Joseph Smith

By Paul Wood

Photo By Heather Coit/The News-Gazette

URBANA — Talk about being caught between a rock and a hard place.

Marine Cpl. Joseph Smith was sleeping in a depot with tons of ammunition and barrels of airplane fuel on Okinawa in 1945.

On one side: the air base, where planes took off every morning to bomb Japan. On the other: a harbor full of American ships.

“There was lots of shooting. Bedlam. We were behind the lines perhaps a mile, and there was constant fighting,” recalls Smith, now 91 and living in Urbana.

“Sometimes we were mostly afraid of being shot by a nervous Marine,” when the sirens went off and word came that the Japanese had broken through the lines near the air base.

The Japanese knew they were losing World War II, and their efforts had quite literally become suicidal — kamikaze planes where the pilot took off with no hopes of returning alive.

“It seemed like every night. They would take any target they could get, preferably a ship or a group of bombers,” he recalls.

“We hoped they were good at their job,” he joked, because an ammo dump could also be very attractive if it was impossible to get a ship.

Smith was in his bunk when a bomb smashed into a fuel dump.

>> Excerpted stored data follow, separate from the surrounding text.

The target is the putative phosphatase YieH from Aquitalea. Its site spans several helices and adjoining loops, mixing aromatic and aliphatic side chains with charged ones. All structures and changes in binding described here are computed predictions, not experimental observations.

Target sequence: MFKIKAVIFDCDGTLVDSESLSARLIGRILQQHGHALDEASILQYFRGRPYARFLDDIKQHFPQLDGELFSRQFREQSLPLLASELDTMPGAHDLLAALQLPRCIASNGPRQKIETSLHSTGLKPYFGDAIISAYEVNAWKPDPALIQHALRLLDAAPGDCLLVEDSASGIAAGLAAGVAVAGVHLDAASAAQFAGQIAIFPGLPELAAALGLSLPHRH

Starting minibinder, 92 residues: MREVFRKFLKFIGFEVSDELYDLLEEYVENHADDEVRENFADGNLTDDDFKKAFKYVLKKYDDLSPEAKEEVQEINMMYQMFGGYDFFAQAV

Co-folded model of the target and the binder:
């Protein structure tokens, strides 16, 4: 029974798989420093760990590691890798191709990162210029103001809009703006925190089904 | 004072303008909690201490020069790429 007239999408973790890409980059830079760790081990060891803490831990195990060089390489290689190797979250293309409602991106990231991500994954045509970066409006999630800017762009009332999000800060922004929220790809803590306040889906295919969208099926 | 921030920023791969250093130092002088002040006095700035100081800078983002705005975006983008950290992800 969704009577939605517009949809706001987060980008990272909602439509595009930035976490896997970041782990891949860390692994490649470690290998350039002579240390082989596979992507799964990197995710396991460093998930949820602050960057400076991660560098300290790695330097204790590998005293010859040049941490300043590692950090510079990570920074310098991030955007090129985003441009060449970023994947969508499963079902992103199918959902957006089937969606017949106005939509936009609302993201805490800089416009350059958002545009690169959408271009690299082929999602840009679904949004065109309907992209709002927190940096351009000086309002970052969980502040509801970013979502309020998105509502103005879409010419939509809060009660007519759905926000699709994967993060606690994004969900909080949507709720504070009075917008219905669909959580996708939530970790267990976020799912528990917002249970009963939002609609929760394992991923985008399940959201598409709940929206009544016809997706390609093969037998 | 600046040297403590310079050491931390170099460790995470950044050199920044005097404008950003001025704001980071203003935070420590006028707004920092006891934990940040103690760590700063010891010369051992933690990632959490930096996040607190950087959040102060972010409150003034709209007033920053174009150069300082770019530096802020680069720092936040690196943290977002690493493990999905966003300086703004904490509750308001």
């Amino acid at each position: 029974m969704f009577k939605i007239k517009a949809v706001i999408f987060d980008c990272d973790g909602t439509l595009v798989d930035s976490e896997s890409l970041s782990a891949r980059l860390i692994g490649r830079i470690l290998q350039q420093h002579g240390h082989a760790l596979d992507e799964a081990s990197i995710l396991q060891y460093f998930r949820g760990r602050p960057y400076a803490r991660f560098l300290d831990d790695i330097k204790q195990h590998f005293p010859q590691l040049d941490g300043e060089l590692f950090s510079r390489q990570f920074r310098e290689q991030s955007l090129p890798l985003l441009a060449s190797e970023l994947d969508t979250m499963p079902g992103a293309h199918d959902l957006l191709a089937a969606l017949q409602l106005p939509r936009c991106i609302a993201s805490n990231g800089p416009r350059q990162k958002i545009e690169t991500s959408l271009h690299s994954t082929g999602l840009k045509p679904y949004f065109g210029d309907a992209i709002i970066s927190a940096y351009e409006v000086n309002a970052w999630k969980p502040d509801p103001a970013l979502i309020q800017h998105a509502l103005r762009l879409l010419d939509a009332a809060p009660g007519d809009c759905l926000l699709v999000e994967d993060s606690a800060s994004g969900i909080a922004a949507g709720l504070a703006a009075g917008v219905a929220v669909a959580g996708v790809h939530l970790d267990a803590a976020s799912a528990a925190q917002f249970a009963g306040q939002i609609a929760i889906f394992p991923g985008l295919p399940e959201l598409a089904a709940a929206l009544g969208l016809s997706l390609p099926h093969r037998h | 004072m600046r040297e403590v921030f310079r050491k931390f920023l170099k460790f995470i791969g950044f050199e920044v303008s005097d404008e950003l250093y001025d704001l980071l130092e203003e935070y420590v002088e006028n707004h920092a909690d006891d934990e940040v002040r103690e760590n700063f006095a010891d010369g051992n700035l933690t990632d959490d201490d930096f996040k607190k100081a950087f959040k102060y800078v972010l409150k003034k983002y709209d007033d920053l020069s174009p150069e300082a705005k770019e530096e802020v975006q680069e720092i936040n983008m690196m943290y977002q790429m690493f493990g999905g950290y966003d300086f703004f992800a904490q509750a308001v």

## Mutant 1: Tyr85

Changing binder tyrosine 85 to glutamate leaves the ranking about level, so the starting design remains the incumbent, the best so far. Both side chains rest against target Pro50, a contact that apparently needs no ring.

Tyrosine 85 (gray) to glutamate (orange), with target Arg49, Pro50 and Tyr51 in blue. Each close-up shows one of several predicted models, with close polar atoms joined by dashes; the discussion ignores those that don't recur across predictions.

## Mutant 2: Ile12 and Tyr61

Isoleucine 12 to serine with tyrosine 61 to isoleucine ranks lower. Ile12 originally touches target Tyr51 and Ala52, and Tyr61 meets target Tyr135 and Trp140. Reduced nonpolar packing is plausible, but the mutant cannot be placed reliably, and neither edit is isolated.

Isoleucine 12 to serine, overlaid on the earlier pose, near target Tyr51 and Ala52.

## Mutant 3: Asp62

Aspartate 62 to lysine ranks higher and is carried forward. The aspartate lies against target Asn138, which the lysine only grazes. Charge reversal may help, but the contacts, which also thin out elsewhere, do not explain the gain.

“Barrels of 100-octane airplane fuel blew up,” he says. “The barrels were flying in the air. Pow!”

Only one man was wounded, and he only got a scratch. Smith’s fellow Marines joked about the easy Purple Heart.

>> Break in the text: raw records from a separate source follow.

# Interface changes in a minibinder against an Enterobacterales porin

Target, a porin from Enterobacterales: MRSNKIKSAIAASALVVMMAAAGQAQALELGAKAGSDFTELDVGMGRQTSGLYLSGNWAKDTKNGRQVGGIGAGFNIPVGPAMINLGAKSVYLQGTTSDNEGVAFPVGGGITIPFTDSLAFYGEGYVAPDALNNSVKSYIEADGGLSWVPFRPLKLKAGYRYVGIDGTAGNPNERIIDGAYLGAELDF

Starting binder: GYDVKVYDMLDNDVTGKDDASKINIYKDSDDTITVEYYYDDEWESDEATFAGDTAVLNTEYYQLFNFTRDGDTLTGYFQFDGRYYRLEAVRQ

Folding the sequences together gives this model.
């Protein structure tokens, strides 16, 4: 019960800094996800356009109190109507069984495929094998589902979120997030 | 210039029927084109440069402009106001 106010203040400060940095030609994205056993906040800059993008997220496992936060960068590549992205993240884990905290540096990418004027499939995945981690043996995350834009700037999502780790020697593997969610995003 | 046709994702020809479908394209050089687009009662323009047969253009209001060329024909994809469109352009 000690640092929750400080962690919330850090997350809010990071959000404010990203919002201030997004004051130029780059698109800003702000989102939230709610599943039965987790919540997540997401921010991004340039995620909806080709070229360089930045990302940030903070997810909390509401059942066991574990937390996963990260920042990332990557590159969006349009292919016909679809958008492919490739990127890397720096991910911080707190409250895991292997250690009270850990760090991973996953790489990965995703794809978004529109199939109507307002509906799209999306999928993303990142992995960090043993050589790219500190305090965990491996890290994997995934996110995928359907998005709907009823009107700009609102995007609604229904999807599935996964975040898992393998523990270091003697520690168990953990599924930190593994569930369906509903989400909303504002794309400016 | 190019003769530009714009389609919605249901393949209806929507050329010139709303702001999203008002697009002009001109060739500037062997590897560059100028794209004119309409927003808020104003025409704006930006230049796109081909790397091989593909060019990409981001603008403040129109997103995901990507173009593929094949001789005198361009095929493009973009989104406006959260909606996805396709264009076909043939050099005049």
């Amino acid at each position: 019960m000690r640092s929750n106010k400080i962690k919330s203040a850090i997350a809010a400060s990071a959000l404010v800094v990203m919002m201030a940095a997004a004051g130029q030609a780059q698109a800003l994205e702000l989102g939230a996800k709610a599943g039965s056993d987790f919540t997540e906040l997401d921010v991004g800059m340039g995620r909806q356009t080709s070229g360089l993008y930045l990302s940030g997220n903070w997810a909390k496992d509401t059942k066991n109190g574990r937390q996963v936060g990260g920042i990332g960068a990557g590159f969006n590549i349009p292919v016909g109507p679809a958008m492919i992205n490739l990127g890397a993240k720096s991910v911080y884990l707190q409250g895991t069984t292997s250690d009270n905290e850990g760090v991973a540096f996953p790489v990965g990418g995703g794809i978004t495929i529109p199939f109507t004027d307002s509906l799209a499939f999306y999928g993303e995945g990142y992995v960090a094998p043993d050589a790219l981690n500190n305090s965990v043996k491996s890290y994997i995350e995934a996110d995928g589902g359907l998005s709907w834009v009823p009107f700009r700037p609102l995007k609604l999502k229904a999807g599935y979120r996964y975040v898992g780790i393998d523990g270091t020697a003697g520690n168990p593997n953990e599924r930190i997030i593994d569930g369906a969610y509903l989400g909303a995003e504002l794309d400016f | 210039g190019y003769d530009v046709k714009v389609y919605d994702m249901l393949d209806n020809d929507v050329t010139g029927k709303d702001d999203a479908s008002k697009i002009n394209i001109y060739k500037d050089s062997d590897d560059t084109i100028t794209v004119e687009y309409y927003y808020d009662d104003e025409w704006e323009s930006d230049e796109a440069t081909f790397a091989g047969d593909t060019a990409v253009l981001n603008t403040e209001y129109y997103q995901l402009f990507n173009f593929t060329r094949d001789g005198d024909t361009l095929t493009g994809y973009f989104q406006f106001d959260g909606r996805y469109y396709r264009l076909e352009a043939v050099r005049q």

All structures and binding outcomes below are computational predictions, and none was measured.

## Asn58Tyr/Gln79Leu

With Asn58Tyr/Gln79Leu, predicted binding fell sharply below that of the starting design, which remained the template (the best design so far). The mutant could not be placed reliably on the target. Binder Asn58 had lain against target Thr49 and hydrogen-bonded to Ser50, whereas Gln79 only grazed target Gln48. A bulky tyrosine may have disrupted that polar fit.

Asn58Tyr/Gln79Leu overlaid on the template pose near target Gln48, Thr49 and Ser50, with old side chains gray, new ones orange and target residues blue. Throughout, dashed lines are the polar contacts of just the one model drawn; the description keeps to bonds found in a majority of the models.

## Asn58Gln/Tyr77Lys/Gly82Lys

Born in Illinois, Smith grew up in Boston and still has something of a Harvard accent he earned the hard way.

With a bachelor’s degree from Howard University and a master’s from Harvard with a specialization in the American novel, Smith taught in Michigan before the University of Illinois.

The GI Bill paid for his education and gave him a career, so he still bristles when he hears people complain about “big government.”

Smith began his career at the UI in 1964. In 1978, he was named assistant vice chancellor for academic affairs, director of affirmative action and associate professor of English.

But he was only one year out of high school when he was about to be drafted into the Army in 1943. He figured he’d be a truck driver; there weren’t many options for black soldiers.

A Marine recruiter pulled him out of line.

“Joseph Smith, you’re just the man I’m looking for,” he said.

The recruiter told him that Smith’s high school degree made him something special, and that the Marines could find a place for him.

Smith knew the Marines were part of the Navy, and the Navy would probably use him as a cook. But he hoped the Marines would give him something else to do.

“I wasn’t savvy enough to ask about integration,” he said. “Contrary to my Boston way of life, these were Southern mores.”

He was sent to Camp Lejeune in North Carolina, where black men had their own barracks. There was punishment duty, such as standing at attention at night in civvies — underwear — while mosquitoes made a meal of them.

From New Orleans, they were shipped out on an LST, a very small landing craft, to New Caledonia, then Guadalcanal, newly taken back by the U.S.

“The trip took months,” he says.

Smith was at Okinawa until the war ended. Like others, he was relieved when two atomic bombs ended the war in the Pacific.

“Years later, I felt qualms, but at the time we were happy. We’d seen a lot of planes taking off to bomb Japan, and we weren’t sure how these were different,” Smith says.

Married 64 years, he has three children, one recently deceased.